A bit of background: Several recent posts here have dealt with the Aurora massacre. First, some of Darwin’s followers decided that their hero/theory/faith was being blamed. But this apparently wasn’t one of those cases where their cause played a role.
Then Barry Arrington recounted how the theatre shootings had touched (grazed?) people close to him.
And, unaccountably, Darwin’s man Jerry Coyne decided to claim that the Columbine massacre was unrelated to Darwinism. But in that case, the teenage shooters had made absolutely clear that they were steeped in Darwin’s theory. A fact that Barry knew very well, as he was one of the lawyers in the case and had read and listened to everything available on their motivations. So he replied here, describing Coyne’s remarks as “uninformed blithering.” Darwinists have a much harder time addressing the actual outcomes of their beliefs than most people do with theirs, but we will leave it to others to judge why that might be so.
In “Aurora Beyond Us” (City Journal, July 25, 2012), retired prison psychiatrist Theodore Dalrymple reflects on the difficulty of understanding such enormities:
By a strange irony, alleged Aurora mass murderer James Holmes was a doctoral student of neuroscience—the discipline that will, according to its most ardent and enthusiastic advocates, finally explain Man to himself after millennia of mystery and self-questioning.

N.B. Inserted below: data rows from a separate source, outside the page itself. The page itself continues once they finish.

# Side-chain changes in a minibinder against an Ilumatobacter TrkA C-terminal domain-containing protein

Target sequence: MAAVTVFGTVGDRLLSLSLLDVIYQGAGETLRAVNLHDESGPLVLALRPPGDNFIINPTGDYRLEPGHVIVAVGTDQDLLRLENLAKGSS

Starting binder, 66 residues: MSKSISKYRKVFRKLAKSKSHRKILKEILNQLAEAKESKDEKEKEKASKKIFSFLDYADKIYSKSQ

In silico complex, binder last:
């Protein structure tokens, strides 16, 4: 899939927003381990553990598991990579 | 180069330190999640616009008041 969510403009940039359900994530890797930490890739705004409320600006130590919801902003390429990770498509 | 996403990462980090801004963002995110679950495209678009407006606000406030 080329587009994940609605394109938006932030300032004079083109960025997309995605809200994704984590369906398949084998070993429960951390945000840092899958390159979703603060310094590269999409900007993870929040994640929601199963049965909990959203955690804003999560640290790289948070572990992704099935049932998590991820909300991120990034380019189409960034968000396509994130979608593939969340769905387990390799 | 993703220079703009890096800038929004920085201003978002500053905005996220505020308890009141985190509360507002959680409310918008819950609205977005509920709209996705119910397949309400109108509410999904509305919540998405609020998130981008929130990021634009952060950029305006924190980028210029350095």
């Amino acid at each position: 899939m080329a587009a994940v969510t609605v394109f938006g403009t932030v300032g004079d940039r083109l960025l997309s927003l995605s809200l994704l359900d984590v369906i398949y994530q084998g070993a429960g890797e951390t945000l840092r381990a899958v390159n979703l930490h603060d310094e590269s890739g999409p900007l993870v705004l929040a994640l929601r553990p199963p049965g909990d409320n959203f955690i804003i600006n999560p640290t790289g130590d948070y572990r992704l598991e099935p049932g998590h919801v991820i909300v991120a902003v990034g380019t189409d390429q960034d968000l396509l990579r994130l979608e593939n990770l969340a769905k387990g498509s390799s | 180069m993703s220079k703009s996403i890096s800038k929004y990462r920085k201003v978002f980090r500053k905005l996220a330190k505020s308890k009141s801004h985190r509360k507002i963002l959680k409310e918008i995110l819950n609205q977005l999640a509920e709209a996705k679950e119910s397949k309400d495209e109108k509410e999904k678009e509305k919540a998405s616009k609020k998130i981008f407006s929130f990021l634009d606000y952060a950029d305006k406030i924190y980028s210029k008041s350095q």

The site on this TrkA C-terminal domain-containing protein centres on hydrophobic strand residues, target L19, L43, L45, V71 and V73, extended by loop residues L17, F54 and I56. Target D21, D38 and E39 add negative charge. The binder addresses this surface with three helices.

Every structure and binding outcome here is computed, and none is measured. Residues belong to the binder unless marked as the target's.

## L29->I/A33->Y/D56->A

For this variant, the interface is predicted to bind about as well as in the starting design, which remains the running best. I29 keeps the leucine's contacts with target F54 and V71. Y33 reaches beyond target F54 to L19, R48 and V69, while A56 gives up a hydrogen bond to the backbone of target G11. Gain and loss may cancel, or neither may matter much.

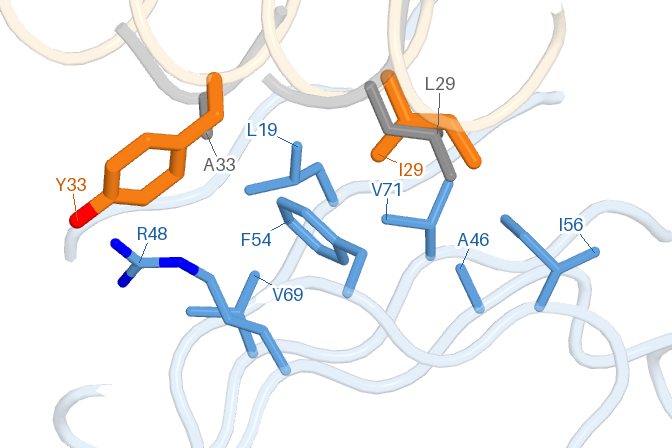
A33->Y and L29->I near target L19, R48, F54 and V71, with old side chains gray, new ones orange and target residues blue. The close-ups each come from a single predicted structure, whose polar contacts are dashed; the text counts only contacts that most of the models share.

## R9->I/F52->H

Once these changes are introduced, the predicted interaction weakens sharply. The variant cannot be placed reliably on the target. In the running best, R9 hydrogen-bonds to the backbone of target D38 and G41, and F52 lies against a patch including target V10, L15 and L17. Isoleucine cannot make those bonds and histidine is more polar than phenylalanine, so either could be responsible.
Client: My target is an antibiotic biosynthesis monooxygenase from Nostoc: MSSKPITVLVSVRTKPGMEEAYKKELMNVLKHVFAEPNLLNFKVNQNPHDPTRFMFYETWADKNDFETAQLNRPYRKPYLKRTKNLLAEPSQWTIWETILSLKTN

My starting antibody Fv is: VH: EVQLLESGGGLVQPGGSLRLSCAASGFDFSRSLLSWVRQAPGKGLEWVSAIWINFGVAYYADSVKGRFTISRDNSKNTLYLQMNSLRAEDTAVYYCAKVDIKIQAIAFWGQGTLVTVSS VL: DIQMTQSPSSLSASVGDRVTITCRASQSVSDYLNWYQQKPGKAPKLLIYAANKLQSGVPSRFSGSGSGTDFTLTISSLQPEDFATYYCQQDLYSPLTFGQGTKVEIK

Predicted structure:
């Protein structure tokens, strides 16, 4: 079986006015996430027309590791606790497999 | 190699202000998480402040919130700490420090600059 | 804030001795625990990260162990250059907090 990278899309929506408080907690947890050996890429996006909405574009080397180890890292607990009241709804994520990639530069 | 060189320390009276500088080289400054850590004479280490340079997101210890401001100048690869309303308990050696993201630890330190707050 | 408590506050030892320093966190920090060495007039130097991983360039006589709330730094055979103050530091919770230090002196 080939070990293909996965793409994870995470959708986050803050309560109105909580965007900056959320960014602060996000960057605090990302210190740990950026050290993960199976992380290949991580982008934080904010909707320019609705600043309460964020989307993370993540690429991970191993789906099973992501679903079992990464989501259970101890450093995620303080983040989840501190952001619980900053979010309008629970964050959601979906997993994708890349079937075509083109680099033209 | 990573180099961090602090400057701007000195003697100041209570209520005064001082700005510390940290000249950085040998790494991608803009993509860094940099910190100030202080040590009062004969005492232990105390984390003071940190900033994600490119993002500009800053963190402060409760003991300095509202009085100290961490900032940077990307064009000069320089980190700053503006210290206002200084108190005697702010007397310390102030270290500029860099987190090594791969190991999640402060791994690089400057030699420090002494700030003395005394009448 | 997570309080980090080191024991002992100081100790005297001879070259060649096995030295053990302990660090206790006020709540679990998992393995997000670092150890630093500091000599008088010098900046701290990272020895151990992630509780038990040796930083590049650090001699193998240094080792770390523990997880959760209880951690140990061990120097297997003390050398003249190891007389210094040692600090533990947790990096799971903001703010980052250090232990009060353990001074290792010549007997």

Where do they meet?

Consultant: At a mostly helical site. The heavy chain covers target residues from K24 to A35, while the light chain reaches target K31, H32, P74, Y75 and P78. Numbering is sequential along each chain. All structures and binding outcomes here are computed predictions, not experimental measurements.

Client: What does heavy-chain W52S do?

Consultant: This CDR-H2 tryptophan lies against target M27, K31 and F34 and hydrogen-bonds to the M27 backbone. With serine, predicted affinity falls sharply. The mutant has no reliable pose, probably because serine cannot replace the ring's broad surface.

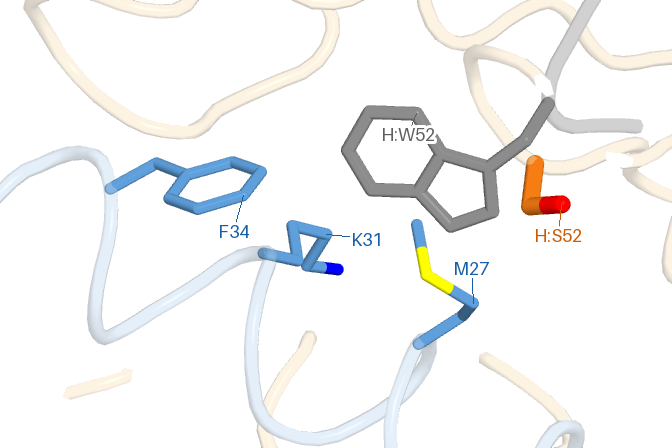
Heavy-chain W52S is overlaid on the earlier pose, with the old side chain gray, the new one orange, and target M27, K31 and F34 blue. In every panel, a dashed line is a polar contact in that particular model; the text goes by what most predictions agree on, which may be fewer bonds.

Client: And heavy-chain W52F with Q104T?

But what could count as an explanation of what James Holmes did? At what point would we be able to say, “Aha, now I understand why he dyed his hair like the Joker and went down to the local cinema and shot all those people?” When we have sifted through his biography, examined his relationships, listened to what he has to say, and put him through all the neuropsychological and neurological tests, will we really be much wiser?
The facts of the person’s stated motivations are the facts; the enormity remains.